## Problem details
Your answer should hold every line of the records below that contains the string "repressor".
##############################
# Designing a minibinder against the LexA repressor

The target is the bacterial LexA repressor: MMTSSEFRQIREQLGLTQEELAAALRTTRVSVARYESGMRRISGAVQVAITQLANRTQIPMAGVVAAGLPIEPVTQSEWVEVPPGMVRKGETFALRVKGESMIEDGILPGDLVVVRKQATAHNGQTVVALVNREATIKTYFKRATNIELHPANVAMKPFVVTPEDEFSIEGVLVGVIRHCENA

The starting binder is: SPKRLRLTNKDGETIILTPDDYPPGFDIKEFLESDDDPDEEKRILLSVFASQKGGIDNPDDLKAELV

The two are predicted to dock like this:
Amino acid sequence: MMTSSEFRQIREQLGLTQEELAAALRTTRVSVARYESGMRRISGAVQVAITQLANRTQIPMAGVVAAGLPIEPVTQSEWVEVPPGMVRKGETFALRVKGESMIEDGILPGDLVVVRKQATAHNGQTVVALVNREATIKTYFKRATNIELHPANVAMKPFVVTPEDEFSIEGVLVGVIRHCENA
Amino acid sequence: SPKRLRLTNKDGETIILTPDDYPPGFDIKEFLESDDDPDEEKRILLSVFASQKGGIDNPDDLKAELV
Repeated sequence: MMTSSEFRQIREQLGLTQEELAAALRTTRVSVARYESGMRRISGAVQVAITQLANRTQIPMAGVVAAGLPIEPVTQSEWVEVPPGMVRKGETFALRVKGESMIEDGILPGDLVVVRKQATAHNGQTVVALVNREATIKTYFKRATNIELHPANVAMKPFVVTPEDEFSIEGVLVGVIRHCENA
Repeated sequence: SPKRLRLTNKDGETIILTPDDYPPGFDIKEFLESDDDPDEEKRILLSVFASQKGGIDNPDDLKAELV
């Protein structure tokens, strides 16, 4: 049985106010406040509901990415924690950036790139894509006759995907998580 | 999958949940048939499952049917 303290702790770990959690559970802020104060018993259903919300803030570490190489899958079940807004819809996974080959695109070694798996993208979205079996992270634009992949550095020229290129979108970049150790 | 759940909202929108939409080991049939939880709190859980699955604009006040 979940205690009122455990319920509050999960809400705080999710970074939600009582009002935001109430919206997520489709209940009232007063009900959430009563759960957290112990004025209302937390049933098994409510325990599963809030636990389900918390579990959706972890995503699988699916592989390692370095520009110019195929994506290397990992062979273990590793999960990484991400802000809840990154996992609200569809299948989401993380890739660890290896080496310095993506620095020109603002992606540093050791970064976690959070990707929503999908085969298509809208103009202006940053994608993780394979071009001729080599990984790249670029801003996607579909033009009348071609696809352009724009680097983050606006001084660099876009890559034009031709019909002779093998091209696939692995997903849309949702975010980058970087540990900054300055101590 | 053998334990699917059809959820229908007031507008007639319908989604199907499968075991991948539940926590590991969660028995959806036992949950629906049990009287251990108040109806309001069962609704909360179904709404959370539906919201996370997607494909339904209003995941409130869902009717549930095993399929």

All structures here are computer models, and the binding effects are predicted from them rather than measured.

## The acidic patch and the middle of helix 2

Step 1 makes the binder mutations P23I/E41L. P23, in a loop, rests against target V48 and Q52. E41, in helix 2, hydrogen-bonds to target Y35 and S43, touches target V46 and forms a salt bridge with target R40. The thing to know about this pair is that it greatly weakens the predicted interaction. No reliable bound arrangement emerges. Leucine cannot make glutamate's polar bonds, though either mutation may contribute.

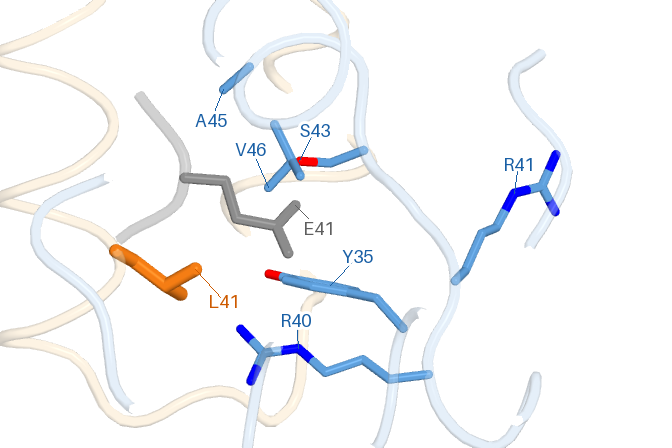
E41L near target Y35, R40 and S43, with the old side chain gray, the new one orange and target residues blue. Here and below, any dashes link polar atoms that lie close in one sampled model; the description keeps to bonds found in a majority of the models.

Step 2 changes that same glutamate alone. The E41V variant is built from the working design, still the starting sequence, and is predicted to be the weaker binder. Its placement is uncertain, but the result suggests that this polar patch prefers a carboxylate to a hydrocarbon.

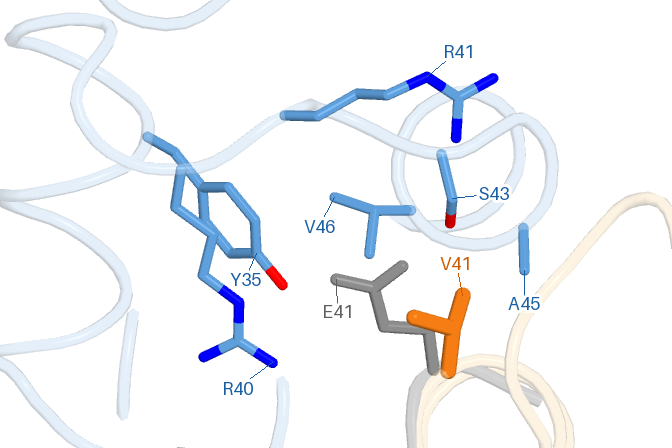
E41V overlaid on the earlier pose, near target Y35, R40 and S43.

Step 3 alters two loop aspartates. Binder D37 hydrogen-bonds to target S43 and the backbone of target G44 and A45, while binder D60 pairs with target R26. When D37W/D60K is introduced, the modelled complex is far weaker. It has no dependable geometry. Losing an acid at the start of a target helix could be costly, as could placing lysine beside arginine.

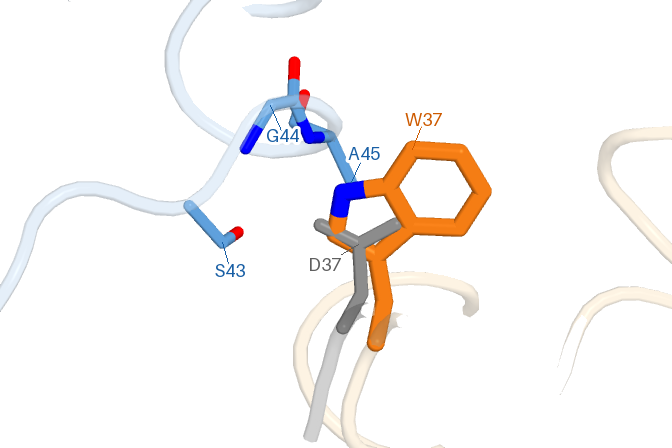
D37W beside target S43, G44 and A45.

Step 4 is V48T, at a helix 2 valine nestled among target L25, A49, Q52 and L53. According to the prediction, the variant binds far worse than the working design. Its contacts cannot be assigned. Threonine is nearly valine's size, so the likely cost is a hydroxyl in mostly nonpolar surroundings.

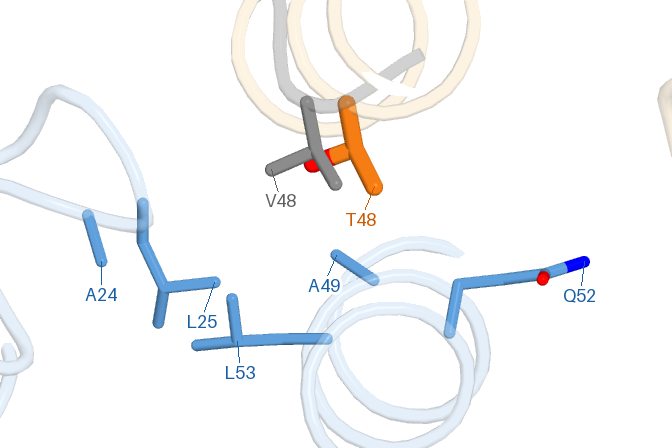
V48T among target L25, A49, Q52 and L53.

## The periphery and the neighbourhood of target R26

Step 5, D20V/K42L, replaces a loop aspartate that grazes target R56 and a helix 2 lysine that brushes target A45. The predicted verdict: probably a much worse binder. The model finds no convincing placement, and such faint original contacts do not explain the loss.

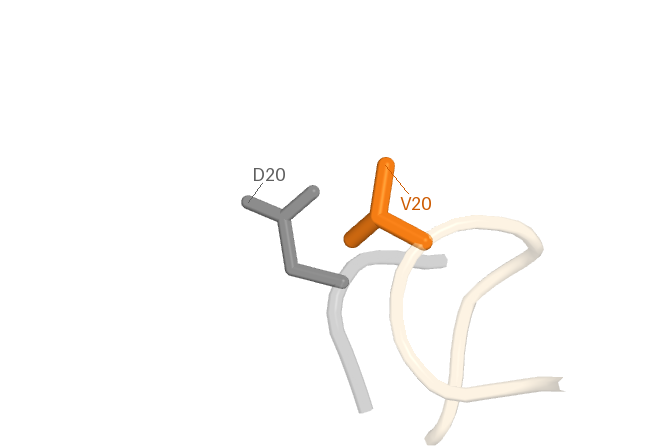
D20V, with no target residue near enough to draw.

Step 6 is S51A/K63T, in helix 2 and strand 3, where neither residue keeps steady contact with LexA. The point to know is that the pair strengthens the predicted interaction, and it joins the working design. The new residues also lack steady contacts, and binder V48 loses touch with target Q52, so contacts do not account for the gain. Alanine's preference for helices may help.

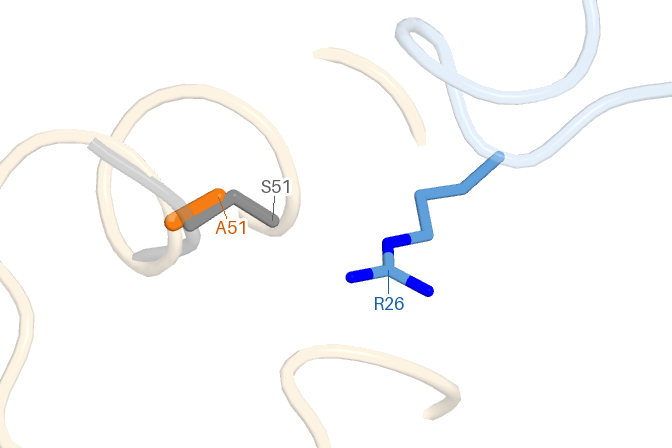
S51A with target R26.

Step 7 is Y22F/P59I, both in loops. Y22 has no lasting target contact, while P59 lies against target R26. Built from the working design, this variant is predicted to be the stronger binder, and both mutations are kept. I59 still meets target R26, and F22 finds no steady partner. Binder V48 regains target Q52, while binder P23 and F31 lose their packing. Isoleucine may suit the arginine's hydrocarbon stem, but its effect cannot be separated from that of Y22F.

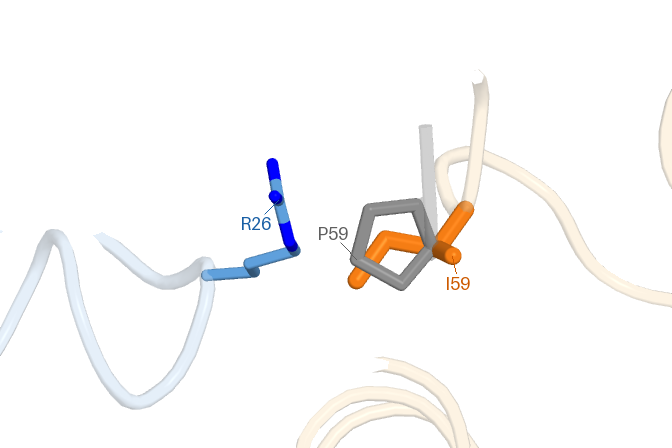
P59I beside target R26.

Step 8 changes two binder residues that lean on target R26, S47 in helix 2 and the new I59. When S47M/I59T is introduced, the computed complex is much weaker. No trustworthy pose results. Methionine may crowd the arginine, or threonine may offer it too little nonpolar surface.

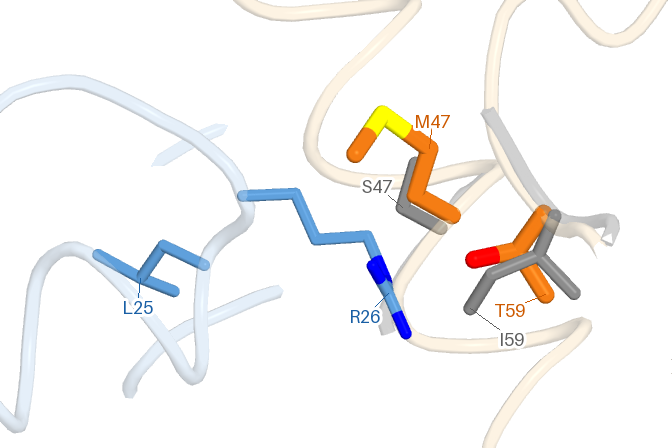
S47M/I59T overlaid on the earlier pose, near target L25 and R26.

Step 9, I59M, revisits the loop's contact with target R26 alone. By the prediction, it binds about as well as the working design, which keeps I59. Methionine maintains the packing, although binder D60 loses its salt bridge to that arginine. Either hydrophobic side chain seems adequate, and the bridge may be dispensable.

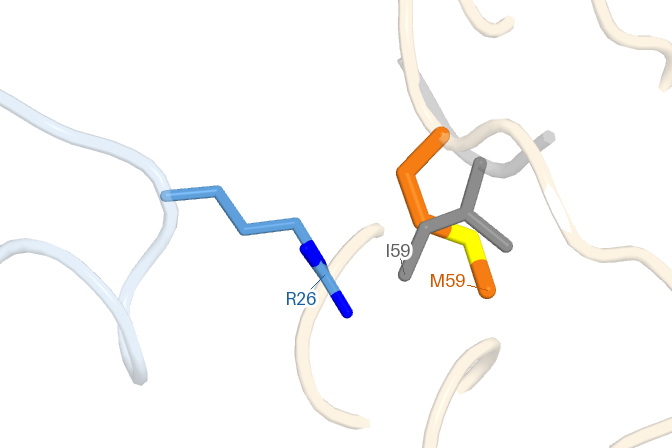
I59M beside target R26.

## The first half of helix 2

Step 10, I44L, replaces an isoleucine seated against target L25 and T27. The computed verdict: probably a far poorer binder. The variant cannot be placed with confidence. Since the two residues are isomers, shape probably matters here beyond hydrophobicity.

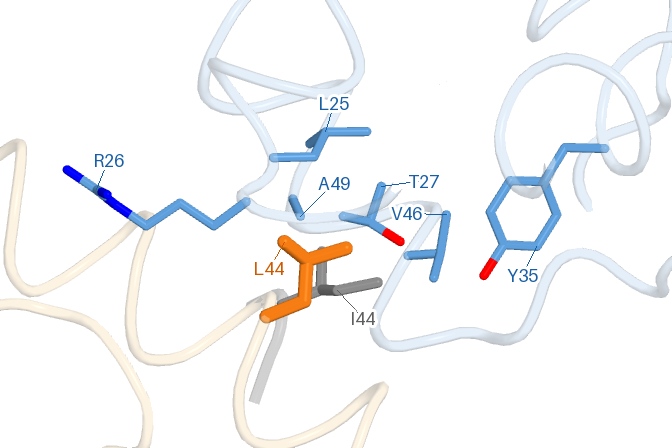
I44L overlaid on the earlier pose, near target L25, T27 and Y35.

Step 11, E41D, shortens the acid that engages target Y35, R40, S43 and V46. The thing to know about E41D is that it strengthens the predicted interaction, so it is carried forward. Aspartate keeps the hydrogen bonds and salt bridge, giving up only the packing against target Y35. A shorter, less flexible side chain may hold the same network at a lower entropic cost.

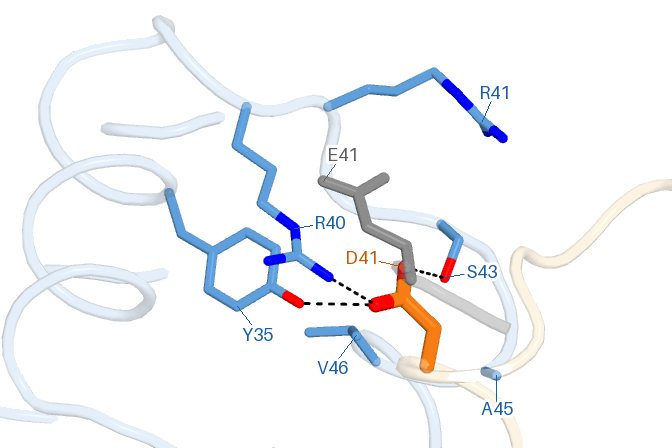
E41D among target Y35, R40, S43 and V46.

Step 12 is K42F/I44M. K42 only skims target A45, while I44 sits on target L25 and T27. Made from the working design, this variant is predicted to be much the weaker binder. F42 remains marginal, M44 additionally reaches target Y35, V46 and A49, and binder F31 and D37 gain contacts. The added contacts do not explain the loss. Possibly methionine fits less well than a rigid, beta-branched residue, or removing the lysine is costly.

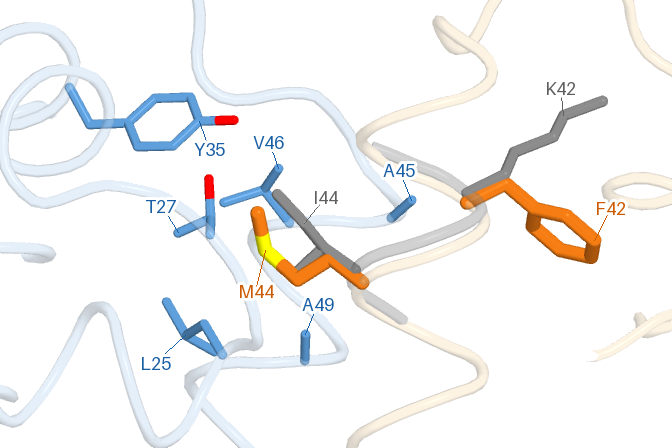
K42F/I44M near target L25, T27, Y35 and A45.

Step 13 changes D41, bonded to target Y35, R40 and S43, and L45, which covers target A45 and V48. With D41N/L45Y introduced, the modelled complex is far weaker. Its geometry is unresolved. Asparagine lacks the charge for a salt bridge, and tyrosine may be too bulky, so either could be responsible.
##############################
## Solution to this problem
# Designing a minibinder against the LexA repressor
The target is the bacterial LexA repressor: MMTSSEFRQIREQLGLTQEELAAALRTTRVSVARYESGMRRISGAVQVAITQLANRTQIPMAGVVAAGLPIEPVTQSEWVEVPPGMVRKGETFALRVKGESMIEDGILPGDLVVVRKQATAHNGQTVVALVNREATIKTYFKRATNIELHPANVAMKPFVVTPEDEFSIEGVLVGVIRHCENA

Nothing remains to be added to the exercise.